Теперь она сидела на краю кушетки, прижав пальцы к вискам. Потом на миг закрыла глаза и прошептала единственное слово:

— Бабашка. — Глаза распахнулись, на губах появилась улыбка. — Она идёт.

В дальнем конце оранжереи зашуршали листья, потом послышались тяжёлые шаги. Мне показалось, что я слышу клацанье когтей по мраморному полу. Звук делался всё громче, и вот из-под кроны низко растущей пальмы появилось животное — что-то вроде крупного чёрного кота. Однако когда оно приблизилось, я понял, что размерами эта тварь превосходит любого домашнего питомца. Оказалось, это взрослая чёрная пантера. Была она гибкой, блестящей, двигалась с кошачьей грацией, под гладкой шкурой перекатывались мускулы. Время от времени она слегка щерилась, обнажая смертоносные белые зубы.

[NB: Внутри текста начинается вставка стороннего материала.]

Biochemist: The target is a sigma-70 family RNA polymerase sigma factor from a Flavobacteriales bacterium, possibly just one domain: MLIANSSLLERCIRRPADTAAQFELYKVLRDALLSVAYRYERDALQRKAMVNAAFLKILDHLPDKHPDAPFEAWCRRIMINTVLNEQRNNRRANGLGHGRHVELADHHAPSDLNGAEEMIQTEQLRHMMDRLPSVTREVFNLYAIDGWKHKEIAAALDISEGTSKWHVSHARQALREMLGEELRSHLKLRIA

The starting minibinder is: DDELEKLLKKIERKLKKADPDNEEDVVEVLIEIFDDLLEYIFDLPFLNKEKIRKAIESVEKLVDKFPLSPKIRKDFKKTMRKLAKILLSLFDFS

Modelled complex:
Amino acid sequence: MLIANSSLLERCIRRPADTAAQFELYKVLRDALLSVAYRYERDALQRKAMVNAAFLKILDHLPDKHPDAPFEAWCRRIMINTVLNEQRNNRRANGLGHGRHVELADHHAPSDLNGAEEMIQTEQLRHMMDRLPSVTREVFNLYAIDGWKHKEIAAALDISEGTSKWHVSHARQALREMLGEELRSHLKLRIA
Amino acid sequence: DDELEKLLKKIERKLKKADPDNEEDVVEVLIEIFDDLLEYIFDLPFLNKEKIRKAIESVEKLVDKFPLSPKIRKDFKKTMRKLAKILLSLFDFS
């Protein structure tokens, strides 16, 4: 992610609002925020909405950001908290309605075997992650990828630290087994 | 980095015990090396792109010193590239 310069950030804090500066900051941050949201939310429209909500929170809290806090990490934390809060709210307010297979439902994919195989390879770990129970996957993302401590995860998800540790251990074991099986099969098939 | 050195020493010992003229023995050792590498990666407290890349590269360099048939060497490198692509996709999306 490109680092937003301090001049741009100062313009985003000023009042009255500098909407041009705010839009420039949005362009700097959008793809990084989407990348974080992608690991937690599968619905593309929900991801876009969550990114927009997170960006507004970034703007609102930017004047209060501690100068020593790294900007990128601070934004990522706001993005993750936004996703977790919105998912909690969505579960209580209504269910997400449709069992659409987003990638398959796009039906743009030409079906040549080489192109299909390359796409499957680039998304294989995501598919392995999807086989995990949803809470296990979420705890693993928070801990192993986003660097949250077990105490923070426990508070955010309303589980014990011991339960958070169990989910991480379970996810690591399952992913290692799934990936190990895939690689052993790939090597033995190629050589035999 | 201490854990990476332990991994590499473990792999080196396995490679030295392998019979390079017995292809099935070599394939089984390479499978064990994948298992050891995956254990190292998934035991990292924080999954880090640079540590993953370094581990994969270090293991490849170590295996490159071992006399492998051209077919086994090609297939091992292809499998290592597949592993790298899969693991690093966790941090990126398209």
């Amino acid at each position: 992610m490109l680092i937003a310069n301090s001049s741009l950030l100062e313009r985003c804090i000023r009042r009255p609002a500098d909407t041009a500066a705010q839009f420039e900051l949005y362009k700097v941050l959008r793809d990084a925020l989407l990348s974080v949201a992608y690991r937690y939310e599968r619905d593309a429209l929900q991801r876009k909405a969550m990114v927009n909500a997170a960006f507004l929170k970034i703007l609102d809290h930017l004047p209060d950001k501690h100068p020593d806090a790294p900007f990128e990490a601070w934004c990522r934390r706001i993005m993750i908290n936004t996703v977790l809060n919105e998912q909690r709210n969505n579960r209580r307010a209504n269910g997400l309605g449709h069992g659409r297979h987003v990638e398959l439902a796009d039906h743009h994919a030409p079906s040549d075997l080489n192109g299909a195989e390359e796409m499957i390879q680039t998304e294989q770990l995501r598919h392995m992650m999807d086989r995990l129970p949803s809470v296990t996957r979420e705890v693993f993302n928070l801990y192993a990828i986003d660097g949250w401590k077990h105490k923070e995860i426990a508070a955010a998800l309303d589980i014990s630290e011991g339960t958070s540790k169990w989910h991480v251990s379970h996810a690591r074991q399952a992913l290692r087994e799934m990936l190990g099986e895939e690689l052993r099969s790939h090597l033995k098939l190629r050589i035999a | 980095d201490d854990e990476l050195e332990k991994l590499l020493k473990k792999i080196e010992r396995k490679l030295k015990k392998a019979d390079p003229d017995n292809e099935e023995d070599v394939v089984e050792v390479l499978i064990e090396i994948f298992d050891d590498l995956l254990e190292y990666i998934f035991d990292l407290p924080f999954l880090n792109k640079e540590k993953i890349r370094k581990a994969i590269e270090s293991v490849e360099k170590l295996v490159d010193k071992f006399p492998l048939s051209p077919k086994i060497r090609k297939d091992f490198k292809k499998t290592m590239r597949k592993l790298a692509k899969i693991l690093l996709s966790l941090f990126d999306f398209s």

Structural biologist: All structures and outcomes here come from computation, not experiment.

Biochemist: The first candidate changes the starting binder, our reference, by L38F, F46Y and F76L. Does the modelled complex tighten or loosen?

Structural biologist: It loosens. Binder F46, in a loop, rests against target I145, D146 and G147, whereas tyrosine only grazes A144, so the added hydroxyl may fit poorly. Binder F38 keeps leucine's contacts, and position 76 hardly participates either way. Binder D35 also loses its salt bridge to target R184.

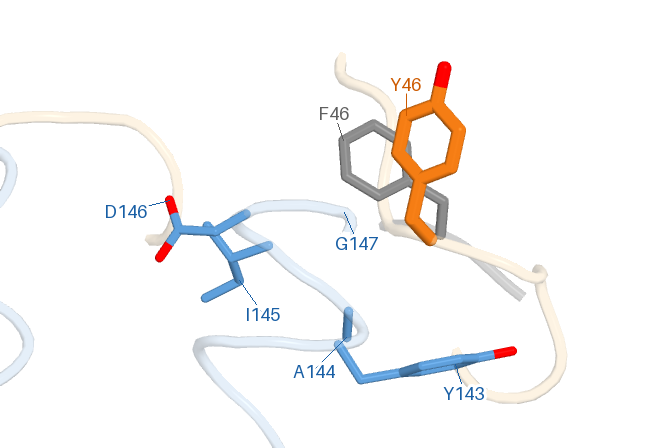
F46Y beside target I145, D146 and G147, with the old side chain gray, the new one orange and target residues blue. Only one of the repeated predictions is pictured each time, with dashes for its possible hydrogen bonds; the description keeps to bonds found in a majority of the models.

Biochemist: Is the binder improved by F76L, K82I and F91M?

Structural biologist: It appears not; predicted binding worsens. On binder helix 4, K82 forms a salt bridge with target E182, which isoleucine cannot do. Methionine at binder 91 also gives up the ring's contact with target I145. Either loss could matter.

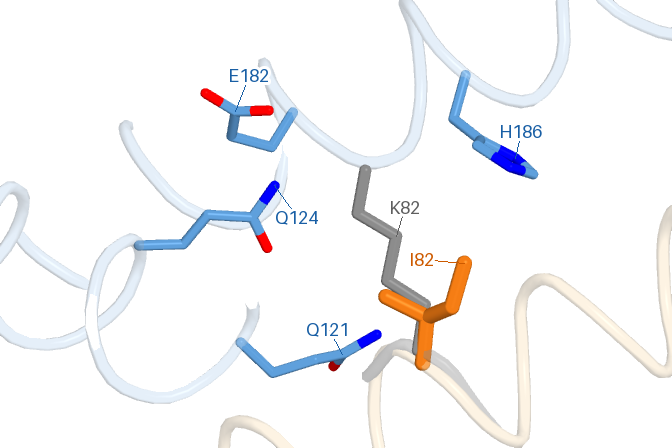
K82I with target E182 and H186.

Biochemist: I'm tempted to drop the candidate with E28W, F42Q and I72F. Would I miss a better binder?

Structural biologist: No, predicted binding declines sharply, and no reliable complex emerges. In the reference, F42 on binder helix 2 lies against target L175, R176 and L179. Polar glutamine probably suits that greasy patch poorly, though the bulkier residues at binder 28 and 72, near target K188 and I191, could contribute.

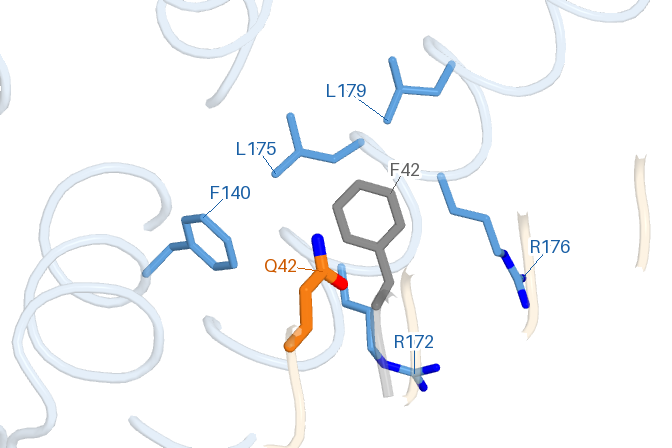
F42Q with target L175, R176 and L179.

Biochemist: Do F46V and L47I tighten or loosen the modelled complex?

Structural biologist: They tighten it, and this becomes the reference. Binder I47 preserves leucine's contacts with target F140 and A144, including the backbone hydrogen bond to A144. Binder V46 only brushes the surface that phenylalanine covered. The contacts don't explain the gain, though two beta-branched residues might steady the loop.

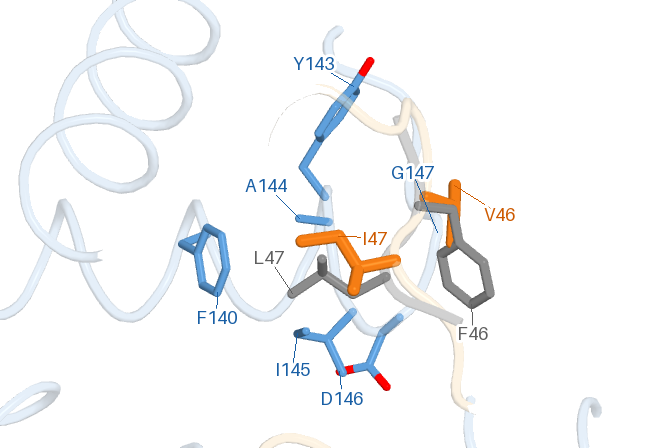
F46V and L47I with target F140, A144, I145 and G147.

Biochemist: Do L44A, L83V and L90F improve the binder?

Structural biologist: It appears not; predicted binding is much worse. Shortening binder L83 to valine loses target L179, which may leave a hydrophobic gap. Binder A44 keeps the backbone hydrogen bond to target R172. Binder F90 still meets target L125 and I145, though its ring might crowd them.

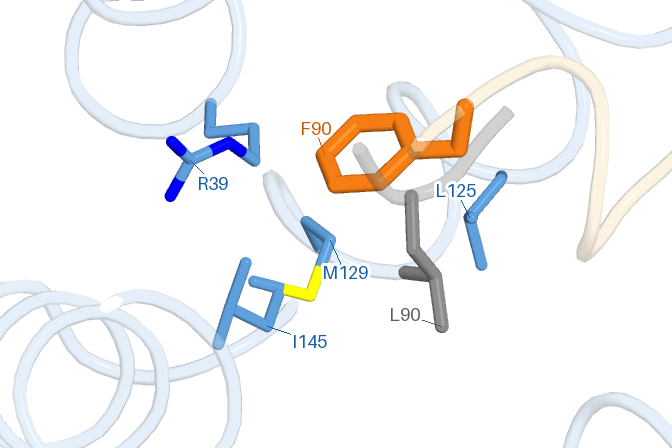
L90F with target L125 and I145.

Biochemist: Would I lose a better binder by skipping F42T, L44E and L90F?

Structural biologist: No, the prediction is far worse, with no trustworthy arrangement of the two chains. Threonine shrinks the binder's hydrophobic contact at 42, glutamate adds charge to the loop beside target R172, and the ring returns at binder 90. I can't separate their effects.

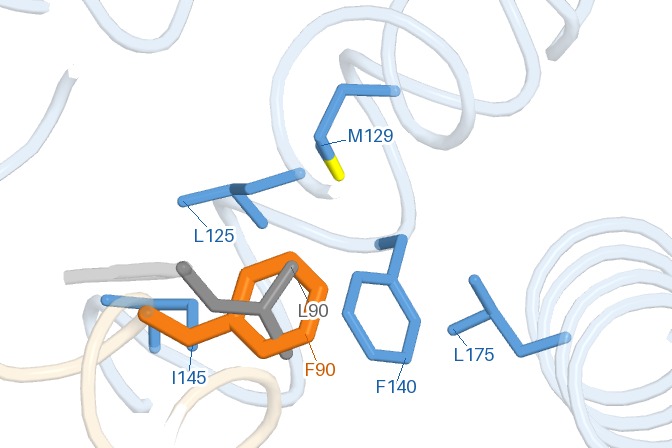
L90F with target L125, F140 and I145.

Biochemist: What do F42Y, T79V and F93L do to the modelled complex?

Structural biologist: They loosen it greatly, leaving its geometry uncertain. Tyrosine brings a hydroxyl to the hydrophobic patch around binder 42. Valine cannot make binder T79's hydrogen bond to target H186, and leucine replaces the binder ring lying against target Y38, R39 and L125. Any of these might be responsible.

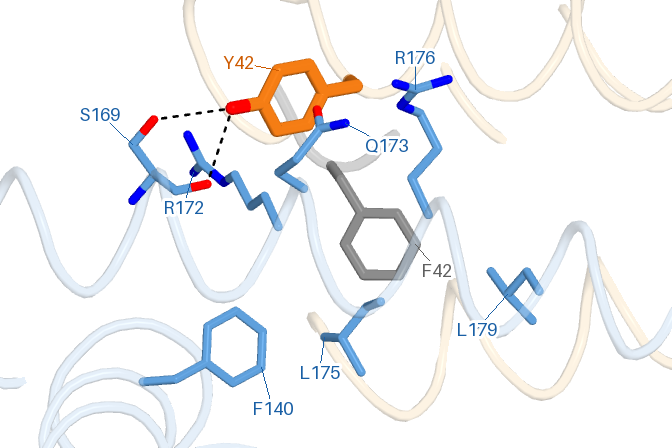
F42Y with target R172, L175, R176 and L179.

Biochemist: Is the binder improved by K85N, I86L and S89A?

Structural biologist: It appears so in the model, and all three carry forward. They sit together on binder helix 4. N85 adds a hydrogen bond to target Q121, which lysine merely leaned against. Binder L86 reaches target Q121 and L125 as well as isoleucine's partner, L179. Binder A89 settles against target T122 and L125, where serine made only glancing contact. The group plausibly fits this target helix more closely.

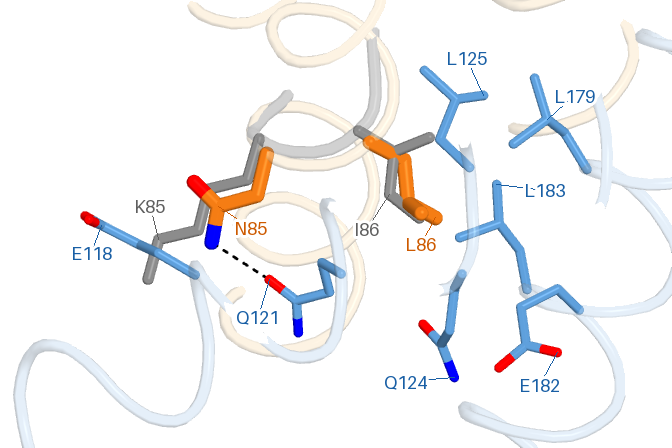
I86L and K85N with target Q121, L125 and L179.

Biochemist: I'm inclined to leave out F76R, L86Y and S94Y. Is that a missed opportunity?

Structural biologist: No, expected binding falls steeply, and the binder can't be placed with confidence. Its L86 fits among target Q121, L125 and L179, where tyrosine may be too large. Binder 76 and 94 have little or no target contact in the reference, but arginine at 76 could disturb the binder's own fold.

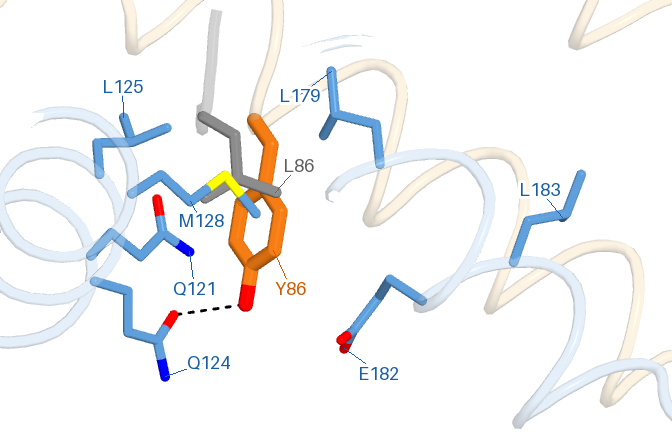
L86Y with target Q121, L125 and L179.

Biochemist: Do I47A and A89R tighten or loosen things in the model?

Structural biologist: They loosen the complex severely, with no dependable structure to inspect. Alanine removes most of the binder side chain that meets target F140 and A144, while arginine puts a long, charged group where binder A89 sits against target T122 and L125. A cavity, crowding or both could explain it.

Я замер от изумления и почувствовал, что покрываюсь потом: по шее побежали струйки. Если эта зверюга бросится на меня, шансов нет. Грозные зубы разорвут меня на клочки за несколько мгновений.

Пантера приблизилась и села у ног хозяйки, будто выдрессированный ручной зверь. Баронесса погладила её по чёрной голове, пантера замурлыкала и потёрлась о её ногу.

— Один из самых диких обитателей джунглей, доктор Уотсон, убийца по природе своей, а рядом со мной она делается ручной, как котёнок. — С этими словами баронесса разжала челюсти пантеры и просунула между ними руку, шаловливо подёргав зверюгу за огромные клыки.

Пантера рыкнула, глаза её дико завращались, однако она не тронулась с места, всё так же ластясь к хозяйке.

— Полагаю, доктор Уотсон, вы уловили суть моей природы. Если я способна подчинить себе зверя, сможете ли вы сопротивляться моей воле?

Она подалась вперёд, приблизив лицо к морде огромной кошки, и что-то зашептала ей по-венгерски — так ребёнок разговаривает с пушистым котёнком.

Холмс безучастно наблюдал за этой странной сценой. Я заметил, что его рука, державшая револьвер, разжалась, дуло уже не смотрело мне в грудь. Похоже, он впал в оцепенение. Если уж действовать, если хотя бы попробовать вырваться из этой безвыходной ситуации, делать это нужно сейчас, пока баронесса поглощена своей смертоносной питомицей, а Холмс на меня не смотрит. Да, повторил я себе, прямо сейчас. Вот только что, чёрт возьми, делать?